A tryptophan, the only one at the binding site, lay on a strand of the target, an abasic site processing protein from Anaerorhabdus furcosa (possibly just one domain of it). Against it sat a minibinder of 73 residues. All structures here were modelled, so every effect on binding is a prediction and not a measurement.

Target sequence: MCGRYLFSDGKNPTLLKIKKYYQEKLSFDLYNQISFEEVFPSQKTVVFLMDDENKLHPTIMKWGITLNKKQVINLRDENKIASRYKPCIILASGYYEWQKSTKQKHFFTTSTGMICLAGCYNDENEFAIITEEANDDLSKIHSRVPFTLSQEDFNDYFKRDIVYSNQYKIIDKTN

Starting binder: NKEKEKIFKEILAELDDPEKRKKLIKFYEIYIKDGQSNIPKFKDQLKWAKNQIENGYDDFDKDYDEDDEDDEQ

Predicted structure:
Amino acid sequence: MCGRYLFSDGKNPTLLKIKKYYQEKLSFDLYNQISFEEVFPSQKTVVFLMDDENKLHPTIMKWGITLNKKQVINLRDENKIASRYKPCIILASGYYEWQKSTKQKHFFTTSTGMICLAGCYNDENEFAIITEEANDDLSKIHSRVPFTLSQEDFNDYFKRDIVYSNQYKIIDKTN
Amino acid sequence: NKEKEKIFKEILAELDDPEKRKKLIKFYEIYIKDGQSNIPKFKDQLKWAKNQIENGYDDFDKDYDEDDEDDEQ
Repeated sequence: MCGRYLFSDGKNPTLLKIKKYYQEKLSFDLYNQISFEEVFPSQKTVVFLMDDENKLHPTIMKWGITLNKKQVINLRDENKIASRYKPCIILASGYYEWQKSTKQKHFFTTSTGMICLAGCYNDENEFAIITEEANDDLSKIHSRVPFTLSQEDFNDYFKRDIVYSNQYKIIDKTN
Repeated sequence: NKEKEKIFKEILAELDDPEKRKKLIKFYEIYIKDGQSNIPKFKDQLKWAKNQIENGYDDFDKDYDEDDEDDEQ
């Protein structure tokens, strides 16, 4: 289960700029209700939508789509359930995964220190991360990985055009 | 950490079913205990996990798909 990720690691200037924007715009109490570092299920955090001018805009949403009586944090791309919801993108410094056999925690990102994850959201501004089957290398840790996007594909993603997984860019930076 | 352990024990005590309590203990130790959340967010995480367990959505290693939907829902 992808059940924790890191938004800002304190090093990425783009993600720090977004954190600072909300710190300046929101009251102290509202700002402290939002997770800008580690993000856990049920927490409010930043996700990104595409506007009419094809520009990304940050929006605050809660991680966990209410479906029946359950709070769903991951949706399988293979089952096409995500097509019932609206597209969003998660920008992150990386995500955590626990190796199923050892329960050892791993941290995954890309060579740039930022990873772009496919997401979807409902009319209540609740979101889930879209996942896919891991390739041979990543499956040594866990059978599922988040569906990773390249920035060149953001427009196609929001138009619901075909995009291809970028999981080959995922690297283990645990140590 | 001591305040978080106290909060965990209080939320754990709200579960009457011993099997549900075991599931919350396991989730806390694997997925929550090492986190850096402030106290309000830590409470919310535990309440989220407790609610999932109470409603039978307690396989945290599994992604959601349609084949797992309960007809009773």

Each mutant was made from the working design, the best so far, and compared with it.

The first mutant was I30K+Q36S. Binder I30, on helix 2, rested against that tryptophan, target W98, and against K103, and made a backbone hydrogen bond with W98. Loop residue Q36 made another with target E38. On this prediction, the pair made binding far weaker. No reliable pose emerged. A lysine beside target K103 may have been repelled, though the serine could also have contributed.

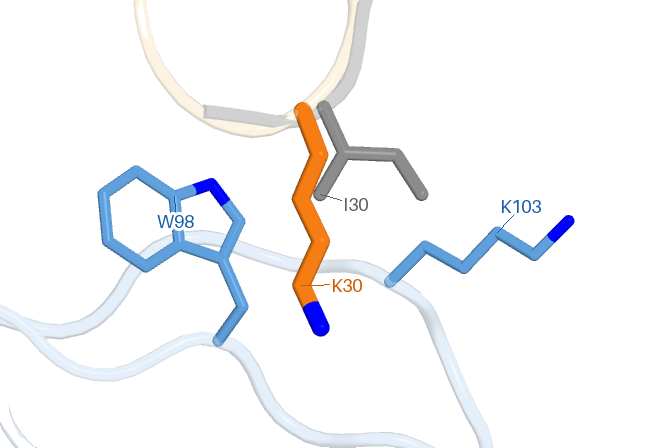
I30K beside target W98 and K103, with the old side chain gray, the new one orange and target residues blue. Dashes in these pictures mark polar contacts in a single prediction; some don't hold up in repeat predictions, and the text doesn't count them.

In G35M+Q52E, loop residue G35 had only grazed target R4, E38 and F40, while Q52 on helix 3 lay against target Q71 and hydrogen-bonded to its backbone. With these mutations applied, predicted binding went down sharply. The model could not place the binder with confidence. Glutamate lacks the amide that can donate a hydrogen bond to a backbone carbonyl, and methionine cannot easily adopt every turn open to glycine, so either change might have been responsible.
———
**EXERCISE DESCRIPTION:**
The total alone is wanted: how many lines in the listing above contain "MCGRYLFSDGKNPTLLKIKKYYQEKLSFDLYNQISFEEVFPSQKTVVFLMDDENKLHPTIMKWGITLNKKQVINLRDENKIASRYKPCIILASGYYEWQKSTKQKHFFTTSTGMICLAGCYNDENEFAIITEEANDDLSKIHSRVPFTLSQEDFNDYFKRDIVYSNQYKIIDKTN".

**YOUR RESPONSE:**
3